Try it:
Below are records; copy exactly the line containing "HC Y104A is" and every line after it, through the last.

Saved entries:
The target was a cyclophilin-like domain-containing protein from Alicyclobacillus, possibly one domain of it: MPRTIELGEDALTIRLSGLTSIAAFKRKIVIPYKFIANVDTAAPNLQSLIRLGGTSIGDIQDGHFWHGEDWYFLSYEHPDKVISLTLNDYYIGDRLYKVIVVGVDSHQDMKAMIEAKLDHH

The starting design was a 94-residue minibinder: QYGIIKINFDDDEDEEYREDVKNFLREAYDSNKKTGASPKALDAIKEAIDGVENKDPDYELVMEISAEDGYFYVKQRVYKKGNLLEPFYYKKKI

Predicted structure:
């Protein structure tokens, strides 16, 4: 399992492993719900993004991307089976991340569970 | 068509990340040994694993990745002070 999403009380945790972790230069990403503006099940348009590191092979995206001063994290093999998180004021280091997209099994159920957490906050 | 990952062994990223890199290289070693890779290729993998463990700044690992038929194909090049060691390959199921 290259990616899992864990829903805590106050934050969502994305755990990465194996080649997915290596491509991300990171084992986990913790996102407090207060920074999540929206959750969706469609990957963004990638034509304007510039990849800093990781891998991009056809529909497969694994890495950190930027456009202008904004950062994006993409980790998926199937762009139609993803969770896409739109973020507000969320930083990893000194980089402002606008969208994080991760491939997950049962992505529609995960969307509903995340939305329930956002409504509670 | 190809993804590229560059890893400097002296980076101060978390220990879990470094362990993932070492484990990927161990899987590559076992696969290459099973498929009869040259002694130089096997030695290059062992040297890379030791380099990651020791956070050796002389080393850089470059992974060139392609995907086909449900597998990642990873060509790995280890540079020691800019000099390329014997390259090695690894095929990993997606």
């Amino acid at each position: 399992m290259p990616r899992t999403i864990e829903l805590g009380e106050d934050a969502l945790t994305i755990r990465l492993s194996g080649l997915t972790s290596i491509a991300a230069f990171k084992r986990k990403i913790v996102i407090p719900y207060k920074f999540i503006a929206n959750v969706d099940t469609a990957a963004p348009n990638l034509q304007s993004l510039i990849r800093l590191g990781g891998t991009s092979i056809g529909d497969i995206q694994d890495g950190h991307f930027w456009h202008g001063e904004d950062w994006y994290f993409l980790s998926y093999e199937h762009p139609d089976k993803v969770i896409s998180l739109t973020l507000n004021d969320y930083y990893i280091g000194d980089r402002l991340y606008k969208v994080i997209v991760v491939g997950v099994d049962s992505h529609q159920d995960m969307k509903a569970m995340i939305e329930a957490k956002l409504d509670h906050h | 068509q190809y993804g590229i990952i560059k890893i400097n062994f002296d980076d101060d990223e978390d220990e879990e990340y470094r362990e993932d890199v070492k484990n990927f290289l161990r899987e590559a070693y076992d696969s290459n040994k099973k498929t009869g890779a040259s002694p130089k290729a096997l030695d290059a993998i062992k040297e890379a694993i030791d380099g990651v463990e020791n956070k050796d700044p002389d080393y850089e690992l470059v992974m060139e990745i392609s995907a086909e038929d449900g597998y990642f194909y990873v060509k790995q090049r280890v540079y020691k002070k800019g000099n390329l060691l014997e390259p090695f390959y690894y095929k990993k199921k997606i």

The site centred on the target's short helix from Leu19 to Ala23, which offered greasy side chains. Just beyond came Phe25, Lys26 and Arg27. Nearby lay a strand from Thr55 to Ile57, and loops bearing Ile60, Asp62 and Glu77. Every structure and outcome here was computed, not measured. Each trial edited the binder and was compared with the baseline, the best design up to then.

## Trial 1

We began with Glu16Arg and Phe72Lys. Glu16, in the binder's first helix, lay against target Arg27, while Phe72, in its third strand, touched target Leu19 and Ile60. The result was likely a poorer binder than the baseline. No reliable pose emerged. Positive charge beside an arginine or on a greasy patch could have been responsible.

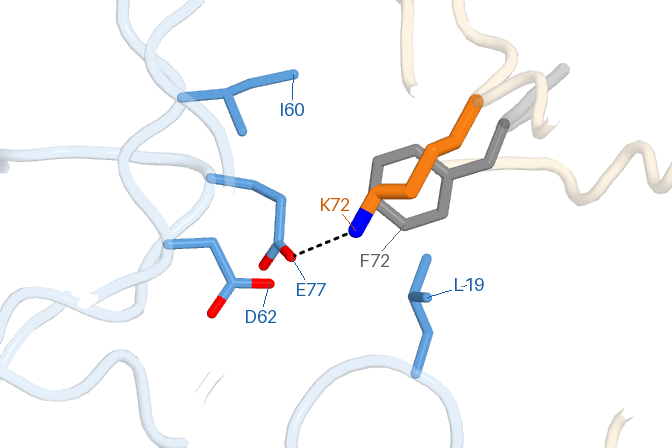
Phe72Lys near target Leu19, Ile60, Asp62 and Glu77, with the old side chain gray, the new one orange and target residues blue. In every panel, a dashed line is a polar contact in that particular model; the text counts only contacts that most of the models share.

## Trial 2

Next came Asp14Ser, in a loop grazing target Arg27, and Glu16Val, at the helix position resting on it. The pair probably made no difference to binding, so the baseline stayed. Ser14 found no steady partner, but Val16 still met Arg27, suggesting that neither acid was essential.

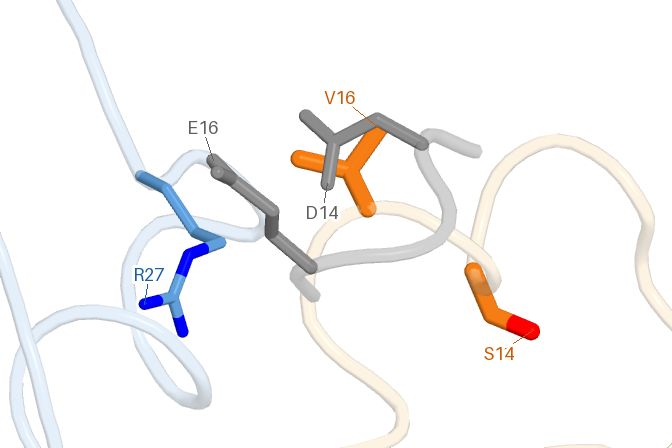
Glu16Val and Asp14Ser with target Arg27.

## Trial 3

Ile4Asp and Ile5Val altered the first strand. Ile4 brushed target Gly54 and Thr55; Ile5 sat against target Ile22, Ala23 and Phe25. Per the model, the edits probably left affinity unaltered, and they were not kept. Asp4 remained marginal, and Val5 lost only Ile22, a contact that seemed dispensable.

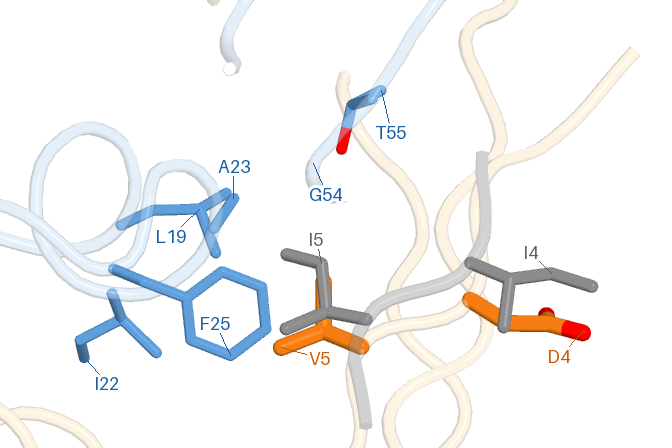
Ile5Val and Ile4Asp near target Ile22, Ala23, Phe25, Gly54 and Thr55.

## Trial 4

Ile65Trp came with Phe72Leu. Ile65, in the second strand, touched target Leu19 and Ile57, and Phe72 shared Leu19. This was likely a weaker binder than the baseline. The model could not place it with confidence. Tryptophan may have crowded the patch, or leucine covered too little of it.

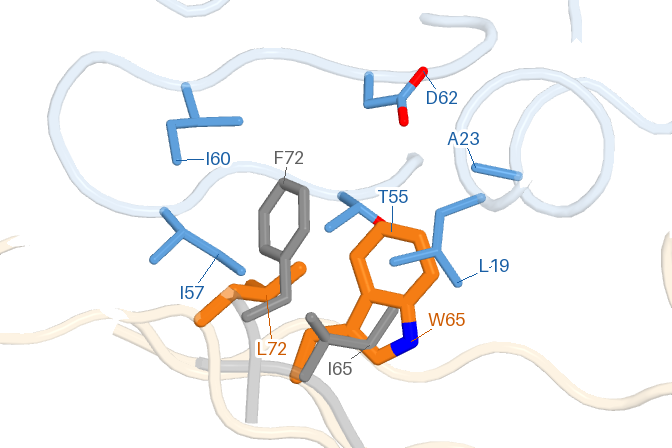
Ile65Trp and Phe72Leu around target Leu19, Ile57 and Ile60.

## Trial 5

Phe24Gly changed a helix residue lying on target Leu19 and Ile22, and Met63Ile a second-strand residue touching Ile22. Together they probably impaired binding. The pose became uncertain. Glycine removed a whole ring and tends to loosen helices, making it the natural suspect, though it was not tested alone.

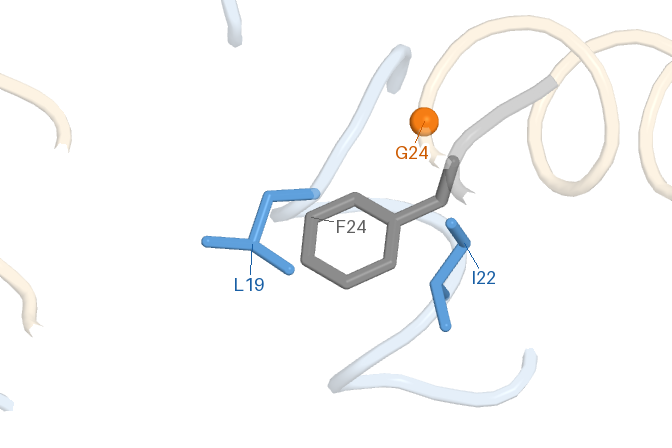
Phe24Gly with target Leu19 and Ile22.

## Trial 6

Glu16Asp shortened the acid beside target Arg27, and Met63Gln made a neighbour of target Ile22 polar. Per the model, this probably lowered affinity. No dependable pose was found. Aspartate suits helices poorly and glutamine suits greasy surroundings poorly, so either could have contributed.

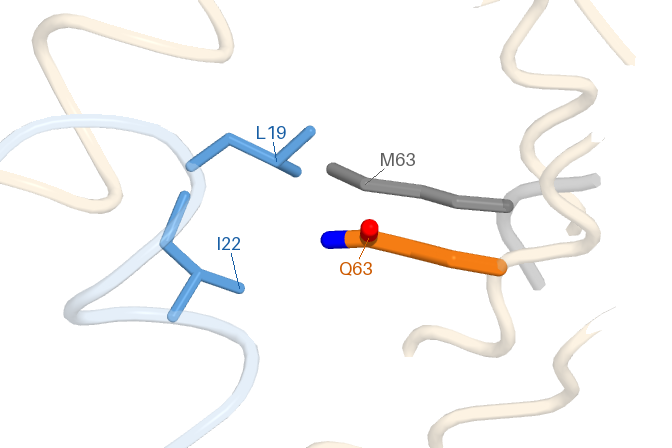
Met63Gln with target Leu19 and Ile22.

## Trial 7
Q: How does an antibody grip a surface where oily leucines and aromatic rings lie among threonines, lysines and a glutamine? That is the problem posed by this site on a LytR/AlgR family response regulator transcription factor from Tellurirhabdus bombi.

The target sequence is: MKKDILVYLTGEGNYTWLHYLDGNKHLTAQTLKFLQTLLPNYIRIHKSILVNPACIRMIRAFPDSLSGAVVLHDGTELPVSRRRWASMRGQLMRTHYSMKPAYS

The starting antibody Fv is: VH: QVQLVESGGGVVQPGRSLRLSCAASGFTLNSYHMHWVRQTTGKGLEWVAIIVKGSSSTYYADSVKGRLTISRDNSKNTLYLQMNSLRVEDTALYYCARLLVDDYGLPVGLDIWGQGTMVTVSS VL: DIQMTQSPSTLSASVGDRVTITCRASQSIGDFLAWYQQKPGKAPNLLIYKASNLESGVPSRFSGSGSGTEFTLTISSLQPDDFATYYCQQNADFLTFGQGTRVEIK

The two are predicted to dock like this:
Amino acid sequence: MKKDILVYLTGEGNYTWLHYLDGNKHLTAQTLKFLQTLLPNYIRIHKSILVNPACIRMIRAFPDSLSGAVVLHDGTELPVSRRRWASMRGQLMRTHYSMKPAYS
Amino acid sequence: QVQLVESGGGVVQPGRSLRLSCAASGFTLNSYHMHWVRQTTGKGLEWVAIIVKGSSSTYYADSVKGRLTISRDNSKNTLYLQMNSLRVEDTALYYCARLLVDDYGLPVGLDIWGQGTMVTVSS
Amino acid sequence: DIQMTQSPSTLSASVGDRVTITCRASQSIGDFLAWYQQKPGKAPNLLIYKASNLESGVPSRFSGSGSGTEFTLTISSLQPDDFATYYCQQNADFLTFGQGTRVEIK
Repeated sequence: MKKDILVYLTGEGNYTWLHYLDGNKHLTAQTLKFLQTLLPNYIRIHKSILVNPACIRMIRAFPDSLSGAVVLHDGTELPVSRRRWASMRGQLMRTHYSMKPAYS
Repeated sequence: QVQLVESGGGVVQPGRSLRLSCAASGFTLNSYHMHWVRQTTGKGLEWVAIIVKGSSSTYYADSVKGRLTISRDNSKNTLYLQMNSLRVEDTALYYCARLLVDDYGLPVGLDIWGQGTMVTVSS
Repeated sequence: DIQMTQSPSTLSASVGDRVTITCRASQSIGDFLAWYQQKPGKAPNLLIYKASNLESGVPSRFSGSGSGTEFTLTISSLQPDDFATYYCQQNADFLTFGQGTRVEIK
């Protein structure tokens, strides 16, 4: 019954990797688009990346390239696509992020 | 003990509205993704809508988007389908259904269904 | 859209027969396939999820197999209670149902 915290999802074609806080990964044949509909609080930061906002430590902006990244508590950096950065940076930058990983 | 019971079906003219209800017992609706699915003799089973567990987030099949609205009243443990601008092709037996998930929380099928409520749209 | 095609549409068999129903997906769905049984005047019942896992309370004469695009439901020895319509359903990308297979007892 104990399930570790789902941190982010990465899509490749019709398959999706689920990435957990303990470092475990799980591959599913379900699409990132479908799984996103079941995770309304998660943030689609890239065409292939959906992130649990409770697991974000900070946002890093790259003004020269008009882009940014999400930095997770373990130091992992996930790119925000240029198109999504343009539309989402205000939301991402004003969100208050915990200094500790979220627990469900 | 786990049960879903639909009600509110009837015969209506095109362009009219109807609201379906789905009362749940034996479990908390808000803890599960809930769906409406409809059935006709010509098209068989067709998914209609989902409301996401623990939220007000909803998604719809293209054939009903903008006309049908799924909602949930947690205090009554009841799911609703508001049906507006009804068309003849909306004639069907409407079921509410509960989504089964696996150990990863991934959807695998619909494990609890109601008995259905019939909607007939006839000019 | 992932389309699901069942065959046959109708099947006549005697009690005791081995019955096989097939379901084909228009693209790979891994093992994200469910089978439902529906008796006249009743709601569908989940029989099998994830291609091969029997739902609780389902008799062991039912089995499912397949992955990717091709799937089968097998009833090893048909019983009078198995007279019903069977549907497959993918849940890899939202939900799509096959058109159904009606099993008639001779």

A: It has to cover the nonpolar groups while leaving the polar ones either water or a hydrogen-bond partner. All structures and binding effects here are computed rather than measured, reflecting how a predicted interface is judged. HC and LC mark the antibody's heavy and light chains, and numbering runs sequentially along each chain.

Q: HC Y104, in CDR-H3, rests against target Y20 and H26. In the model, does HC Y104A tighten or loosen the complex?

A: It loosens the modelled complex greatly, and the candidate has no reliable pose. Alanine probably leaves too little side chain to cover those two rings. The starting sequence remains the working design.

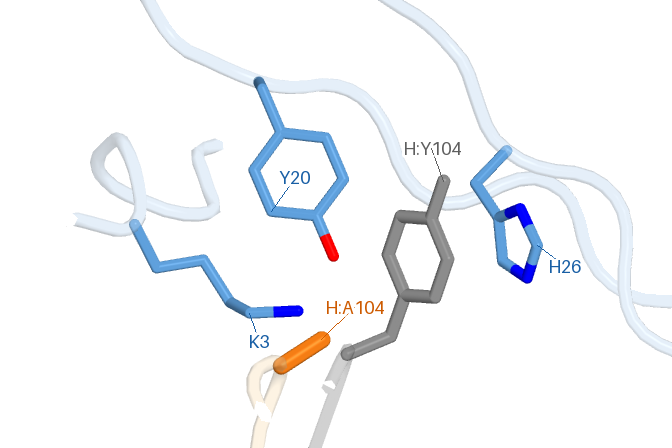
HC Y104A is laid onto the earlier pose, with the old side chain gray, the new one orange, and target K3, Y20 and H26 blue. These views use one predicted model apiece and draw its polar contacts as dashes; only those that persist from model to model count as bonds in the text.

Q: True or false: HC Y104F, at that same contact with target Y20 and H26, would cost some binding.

Written answer:
HC Y104A is laid onto the earlier pose, with the old side chain gray, the new one orange, and target K3, Y20 and H26 blue. These views use one predicted model apiece and draw its polar contacts as dashes; only those that persist from model to model count as bonds in the text.

Q: True or false: HC Y104F, at that same contact with target Y20 and H26, would cost some binding.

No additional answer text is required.